Records from a collection
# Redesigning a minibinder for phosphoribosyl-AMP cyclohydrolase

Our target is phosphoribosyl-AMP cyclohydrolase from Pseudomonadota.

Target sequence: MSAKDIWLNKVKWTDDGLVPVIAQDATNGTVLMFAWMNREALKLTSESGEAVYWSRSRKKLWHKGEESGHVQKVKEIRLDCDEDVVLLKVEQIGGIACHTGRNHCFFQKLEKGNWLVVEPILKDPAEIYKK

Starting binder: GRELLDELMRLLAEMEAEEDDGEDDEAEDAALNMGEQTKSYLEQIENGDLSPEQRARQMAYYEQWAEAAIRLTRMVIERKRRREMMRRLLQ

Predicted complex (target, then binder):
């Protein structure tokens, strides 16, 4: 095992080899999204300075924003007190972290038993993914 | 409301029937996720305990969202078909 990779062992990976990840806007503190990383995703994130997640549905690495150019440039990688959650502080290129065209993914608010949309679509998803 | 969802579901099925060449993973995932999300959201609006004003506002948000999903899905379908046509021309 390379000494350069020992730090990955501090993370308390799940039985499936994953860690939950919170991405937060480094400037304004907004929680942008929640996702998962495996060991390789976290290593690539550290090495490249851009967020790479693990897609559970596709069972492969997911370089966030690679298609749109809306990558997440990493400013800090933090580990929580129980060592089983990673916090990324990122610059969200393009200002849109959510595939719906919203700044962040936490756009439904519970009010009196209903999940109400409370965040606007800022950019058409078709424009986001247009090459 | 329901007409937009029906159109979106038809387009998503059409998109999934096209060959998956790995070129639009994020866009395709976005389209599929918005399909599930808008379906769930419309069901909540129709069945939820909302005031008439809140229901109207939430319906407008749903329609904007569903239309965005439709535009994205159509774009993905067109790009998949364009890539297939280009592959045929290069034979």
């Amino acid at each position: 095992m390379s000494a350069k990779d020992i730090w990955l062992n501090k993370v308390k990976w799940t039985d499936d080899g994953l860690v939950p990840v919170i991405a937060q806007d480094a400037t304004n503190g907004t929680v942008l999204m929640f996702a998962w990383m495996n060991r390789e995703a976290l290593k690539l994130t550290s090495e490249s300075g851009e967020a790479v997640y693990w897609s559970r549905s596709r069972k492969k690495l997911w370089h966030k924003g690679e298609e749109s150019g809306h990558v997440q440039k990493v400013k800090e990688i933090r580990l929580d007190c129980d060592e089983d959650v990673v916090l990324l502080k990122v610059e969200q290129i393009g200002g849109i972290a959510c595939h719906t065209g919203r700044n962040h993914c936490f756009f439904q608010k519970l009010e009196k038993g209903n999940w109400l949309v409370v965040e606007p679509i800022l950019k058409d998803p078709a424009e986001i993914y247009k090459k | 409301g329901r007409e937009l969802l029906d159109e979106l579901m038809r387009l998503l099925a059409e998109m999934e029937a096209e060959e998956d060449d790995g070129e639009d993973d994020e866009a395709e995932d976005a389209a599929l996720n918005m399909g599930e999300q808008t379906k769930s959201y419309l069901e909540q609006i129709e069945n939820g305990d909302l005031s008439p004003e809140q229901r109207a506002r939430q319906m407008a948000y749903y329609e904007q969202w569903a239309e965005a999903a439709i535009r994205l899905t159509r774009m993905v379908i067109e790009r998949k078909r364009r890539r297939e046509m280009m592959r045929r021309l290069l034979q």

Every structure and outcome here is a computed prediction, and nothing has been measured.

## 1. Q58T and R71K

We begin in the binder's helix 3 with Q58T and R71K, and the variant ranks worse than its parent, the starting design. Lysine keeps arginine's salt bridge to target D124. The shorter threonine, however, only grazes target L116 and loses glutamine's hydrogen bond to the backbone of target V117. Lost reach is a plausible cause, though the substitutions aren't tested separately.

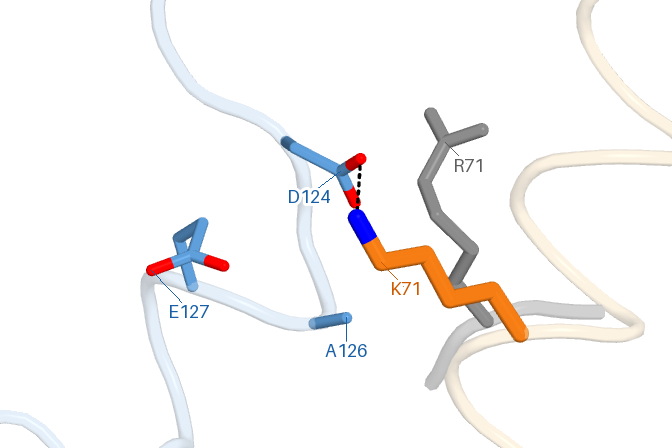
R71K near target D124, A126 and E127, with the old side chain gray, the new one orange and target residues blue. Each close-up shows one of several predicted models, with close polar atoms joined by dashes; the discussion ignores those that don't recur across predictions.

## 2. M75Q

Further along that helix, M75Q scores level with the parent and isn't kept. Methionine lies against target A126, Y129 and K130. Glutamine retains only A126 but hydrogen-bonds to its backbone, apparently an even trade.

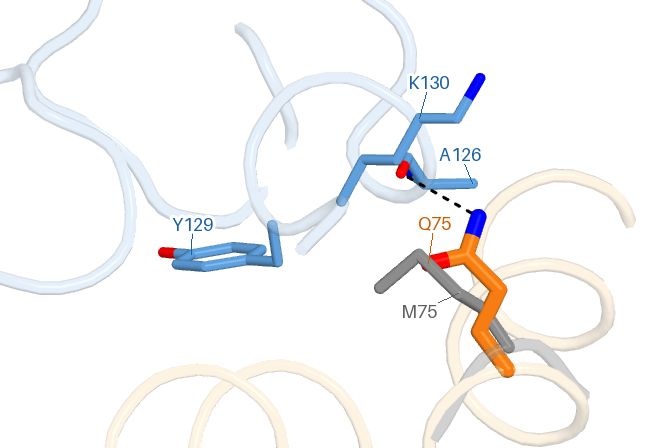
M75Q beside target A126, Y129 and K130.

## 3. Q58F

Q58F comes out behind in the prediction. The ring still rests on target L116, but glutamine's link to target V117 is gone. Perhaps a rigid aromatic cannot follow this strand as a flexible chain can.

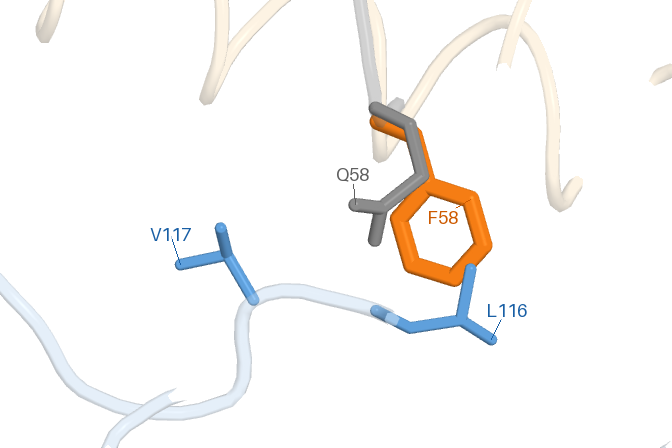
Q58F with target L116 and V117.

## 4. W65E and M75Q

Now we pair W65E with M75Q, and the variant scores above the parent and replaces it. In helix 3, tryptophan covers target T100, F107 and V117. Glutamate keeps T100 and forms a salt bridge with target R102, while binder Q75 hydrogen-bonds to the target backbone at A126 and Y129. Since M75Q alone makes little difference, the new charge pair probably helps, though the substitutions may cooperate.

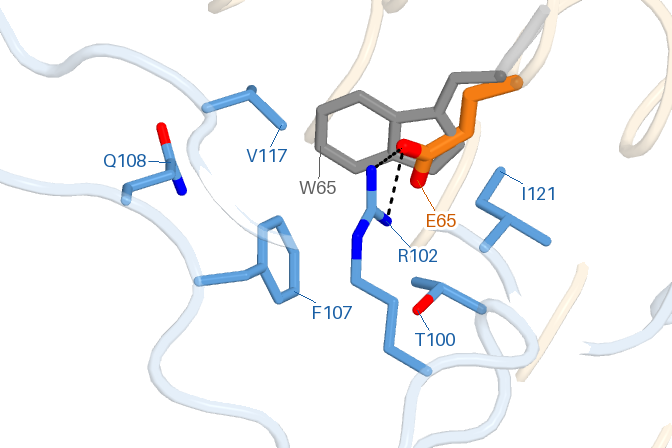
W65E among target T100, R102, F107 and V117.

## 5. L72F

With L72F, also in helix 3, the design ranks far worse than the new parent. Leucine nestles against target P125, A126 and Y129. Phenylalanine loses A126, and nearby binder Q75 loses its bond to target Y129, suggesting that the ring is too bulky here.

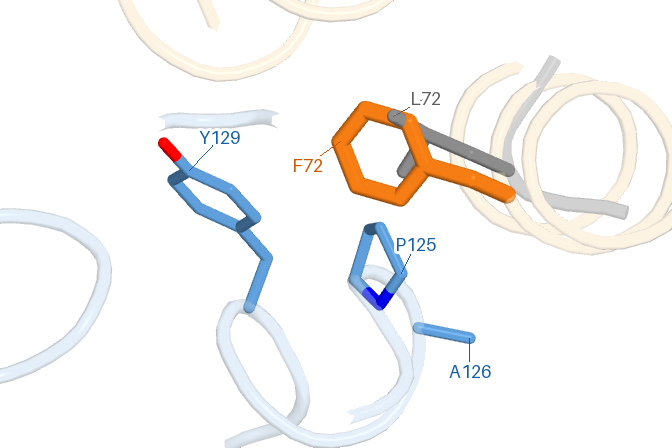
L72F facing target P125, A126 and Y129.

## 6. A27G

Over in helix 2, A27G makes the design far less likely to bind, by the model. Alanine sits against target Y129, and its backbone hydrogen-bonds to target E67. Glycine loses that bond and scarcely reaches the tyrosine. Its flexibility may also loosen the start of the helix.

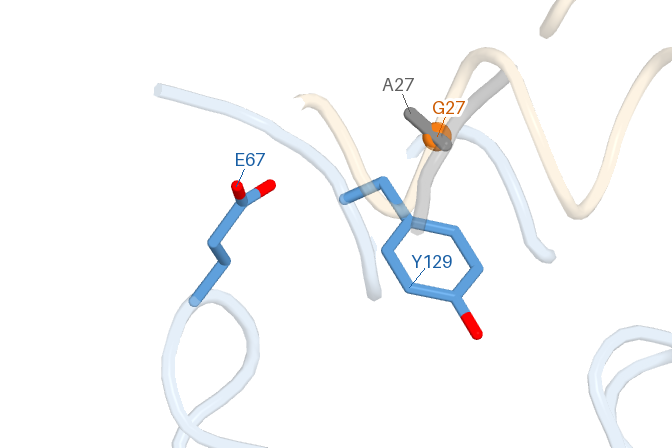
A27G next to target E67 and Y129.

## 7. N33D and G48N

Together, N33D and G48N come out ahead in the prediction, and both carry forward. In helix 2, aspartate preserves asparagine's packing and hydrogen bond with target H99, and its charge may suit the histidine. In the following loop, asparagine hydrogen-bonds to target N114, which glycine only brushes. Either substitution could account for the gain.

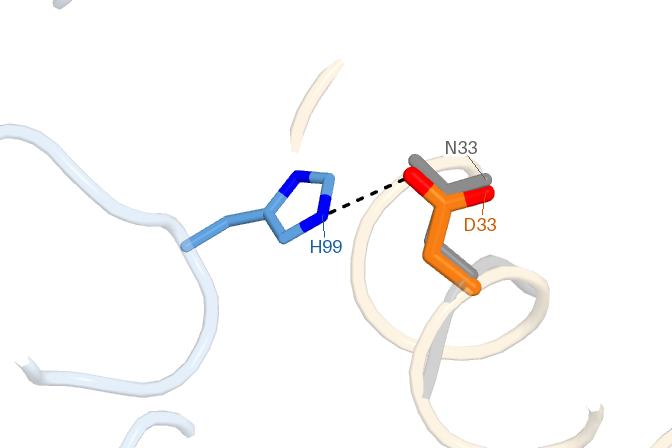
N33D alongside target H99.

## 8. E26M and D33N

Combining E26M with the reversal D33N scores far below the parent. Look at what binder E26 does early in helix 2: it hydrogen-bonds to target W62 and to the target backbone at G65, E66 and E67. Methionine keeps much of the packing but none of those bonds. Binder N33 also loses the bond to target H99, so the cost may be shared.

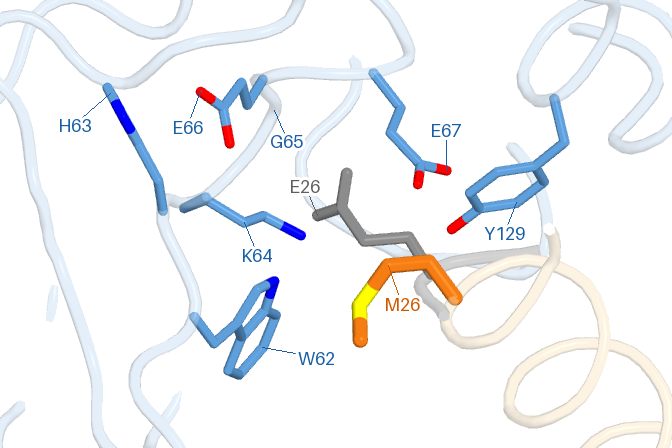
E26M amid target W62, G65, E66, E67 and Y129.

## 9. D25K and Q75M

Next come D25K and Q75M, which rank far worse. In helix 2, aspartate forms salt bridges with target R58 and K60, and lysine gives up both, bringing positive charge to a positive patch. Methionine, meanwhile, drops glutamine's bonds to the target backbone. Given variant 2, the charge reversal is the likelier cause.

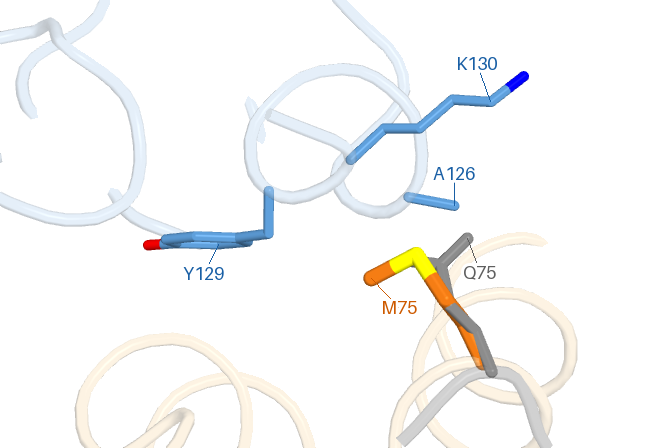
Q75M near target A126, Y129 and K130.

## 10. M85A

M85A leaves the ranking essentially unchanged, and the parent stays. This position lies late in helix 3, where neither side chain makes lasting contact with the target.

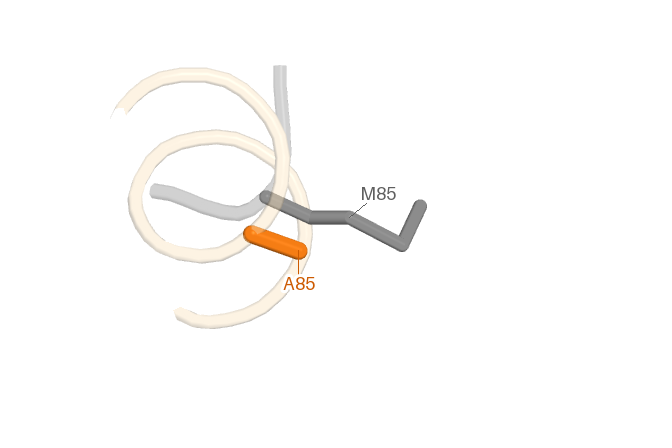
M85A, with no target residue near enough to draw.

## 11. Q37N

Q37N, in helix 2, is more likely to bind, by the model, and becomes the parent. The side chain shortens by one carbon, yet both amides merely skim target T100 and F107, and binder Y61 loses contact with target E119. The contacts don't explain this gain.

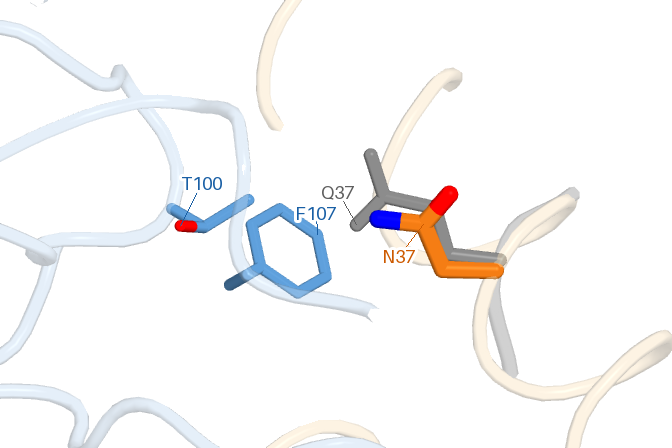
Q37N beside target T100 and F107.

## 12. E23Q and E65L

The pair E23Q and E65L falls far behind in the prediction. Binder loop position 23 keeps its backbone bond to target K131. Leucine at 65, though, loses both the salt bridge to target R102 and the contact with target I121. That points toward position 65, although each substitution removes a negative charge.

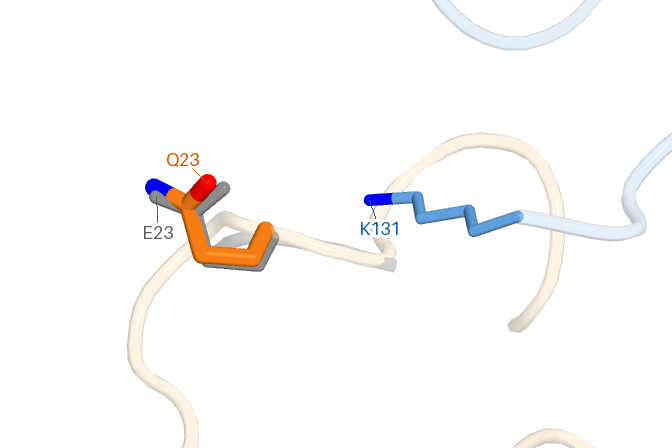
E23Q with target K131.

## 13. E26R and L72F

* **What you should do**: When copying from the data above, begin at the line containing "Over in helix" and end at the line containing "## 7. N33D and G48N"; return those lines exactly and leave all pictures behind.

* **Answer box**:
Over in helix 2, A27G makes the design far less likely to bind, by the model. Alanine sits against target Y129, and its backbone hydrogen-bonds to target E67. Glycine loses that bond and scarcely reaches the tyrosine. Its flexibility may also loosen the start of the helix.

A27G next to target E67 and Y129.

## 7. N33D and G48N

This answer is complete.